RECORDS:
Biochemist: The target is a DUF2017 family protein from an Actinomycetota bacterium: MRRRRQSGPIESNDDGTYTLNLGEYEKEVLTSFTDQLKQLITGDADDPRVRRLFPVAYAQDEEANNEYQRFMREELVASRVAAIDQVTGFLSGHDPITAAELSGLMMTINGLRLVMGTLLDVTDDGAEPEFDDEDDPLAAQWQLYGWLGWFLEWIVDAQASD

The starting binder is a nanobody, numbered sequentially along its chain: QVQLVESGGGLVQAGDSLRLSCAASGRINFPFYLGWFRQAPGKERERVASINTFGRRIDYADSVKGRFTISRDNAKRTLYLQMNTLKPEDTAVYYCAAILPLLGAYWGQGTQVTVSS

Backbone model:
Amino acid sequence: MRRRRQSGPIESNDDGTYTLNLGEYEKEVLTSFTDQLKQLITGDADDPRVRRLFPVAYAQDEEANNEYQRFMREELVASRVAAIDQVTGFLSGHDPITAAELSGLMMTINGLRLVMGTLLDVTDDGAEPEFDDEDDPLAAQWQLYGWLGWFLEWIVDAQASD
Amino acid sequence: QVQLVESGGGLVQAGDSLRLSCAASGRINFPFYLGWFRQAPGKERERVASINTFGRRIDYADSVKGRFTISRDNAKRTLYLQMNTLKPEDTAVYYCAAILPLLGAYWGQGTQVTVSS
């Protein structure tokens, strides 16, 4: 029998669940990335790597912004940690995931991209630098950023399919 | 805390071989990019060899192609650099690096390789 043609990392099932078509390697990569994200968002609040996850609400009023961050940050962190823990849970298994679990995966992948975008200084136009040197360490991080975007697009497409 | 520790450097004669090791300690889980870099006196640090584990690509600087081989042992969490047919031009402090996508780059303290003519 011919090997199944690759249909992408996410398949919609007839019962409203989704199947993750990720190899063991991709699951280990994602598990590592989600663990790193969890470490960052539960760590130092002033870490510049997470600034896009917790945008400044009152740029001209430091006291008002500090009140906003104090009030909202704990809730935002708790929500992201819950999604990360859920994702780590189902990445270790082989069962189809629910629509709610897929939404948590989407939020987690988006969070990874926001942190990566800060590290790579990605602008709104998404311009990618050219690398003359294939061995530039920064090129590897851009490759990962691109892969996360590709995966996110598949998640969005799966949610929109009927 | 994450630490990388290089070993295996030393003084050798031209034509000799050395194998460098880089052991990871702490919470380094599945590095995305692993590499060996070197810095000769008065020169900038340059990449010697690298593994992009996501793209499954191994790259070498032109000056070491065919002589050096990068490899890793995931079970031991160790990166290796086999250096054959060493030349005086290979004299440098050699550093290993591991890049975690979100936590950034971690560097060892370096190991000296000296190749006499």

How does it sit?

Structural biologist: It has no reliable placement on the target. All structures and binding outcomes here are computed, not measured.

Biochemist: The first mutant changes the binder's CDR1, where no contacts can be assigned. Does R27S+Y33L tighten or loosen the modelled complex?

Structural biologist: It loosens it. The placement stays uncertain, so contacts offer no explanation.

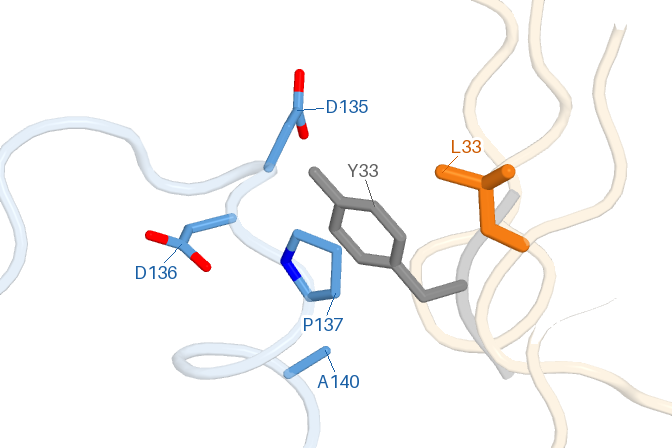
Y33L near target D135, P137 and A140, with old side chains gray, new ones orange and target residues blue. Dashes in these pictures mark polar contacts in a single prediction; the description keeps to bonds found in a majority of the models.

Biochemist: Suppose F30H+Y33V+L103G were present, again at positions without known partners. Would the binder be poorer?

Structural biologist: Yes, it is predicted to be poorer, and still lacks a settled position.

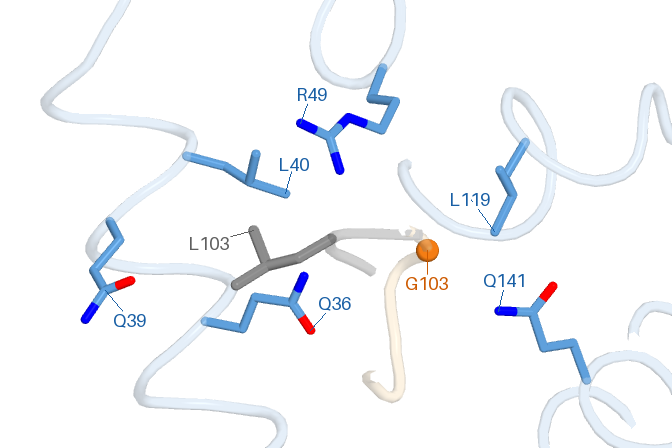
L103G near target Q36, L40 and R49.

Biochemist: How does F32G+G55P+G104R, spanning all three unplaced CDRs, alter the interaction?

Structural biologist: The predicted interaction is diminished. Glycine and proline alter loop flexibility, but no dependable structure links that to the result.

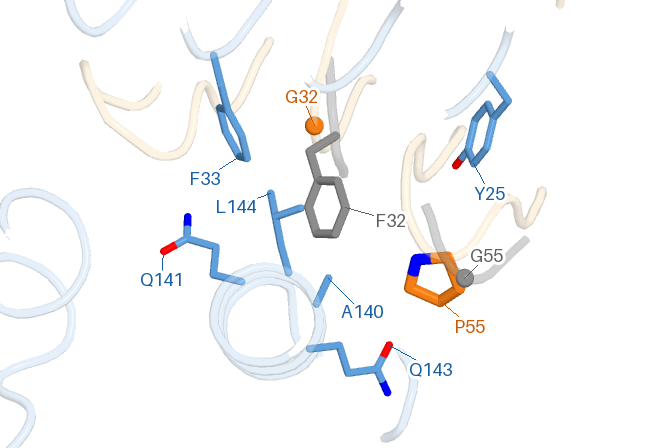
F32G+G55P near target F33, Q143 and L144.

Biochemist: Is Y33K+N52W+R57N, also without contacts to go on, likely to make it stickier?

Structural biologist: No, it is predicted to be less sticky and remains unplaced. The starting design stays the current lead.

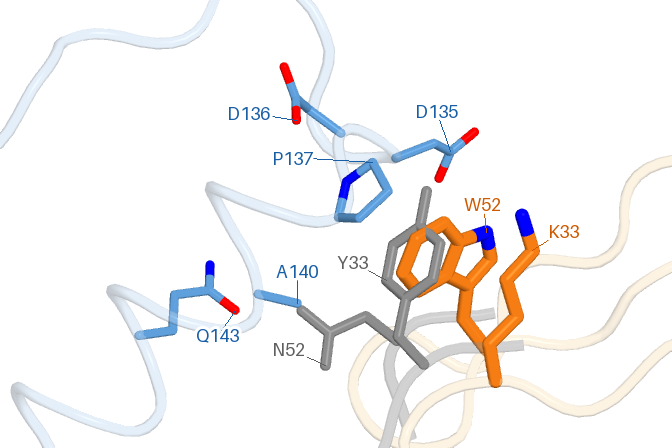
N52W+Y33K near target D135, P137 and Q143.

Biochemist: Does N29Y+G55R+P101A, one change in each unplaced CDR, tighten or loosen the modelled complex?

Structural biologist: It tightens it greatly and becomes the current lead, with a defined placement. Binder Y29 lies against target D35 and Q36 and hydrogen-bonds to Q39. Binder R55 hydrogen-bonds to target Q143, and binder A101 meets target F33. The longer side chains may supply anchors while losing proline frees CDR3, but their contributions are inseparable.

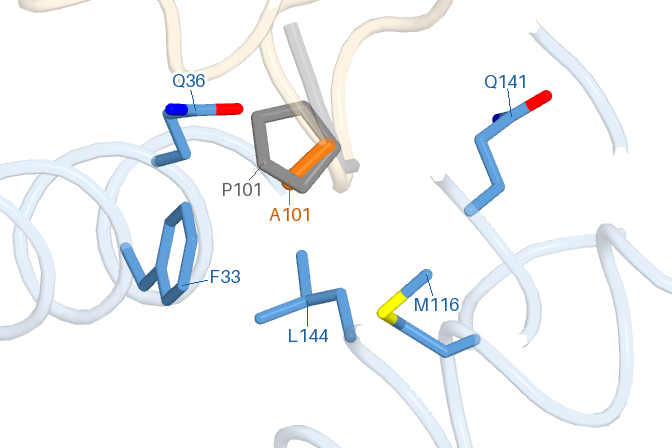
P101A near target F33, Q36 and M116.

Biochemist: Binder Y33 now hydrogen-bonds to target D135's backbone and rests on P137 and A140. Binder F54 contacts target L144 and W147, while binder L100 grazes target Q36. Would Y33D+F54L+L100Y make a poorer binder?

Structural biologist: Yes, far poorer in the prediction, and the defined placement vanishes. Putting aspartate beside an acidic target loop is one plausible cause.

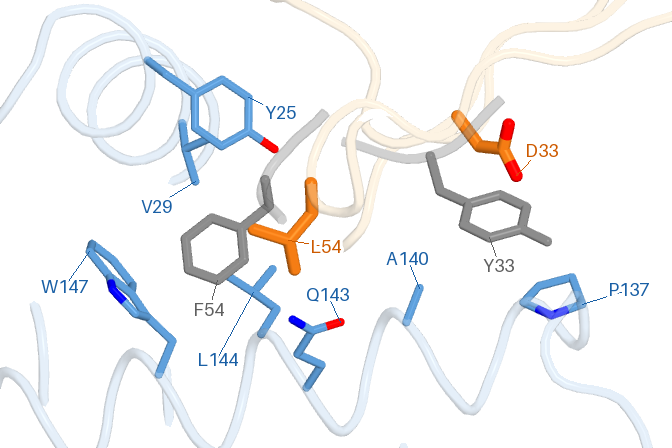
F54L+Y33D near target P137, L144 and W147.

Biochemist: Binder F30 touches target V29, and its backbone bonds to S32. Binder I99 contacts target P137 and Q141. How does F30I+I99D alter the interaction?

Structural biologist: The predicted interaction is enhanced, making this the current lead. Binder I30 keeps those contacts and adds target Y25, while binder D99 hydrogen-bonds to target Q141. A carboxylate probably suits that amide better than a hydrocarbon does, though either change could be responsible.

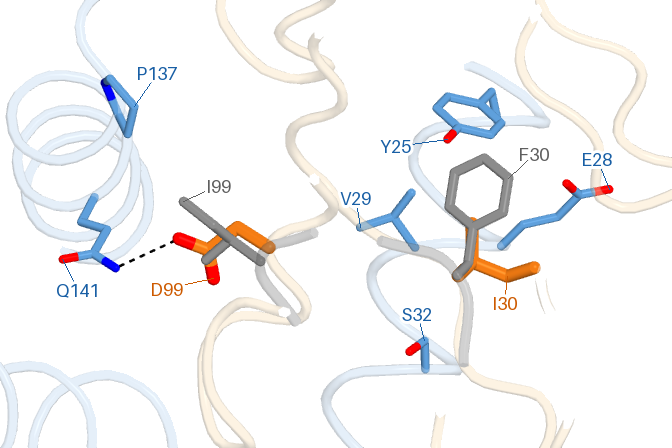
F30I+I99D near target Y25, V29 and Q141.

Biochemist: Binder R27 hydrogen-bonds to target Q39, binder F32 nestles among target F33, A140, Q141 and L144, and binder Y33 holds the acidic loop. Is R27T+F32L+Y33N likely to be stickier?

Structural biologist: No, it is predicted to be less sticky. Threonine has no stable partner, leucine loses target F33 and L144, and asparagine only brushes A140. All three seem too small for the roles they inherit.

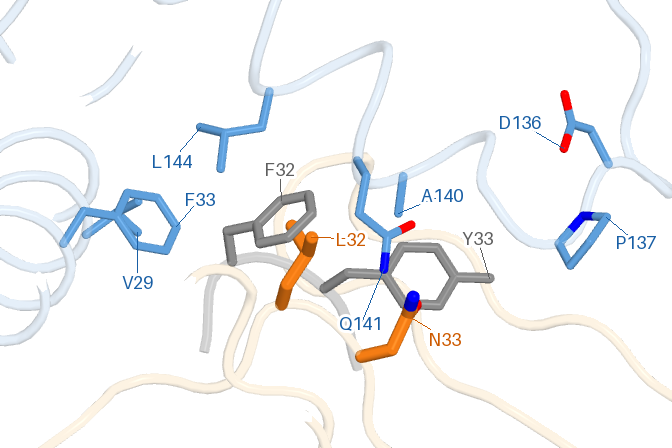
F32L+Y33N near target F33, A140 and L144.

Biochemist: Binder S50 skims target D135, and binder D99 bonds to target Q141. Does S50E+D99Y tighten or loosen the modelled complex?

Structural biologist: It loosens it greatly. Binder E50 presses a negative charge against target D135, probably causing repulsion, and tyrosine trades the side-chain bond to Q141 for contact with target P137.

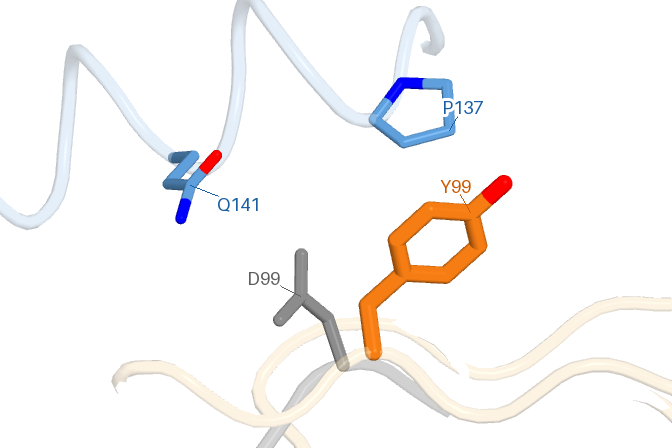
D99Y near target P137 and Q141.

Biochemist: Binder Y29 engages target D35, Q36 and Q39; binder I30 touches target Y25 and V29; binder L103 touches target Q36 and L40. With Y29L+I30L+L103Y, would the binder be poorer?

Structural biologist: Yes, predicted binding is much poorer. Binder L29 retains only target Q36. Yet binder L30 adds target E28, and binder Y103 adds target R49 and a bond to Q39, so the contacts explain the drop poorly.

GOAL OF THE EXERCISE: Only the lines containing "loosens" are needed; pull them out of the listing.

TASK SOLUTION:
Structural biologist: It loosens it. The placement stays uncertain, so contacts offer no explanation.
Structural biologist: It loosens it greatly. Binder E50 presses a negative charge against target D135, probably causing repulsion, and tyrosine trades the side-chain bond to Q141 for contact with target P137.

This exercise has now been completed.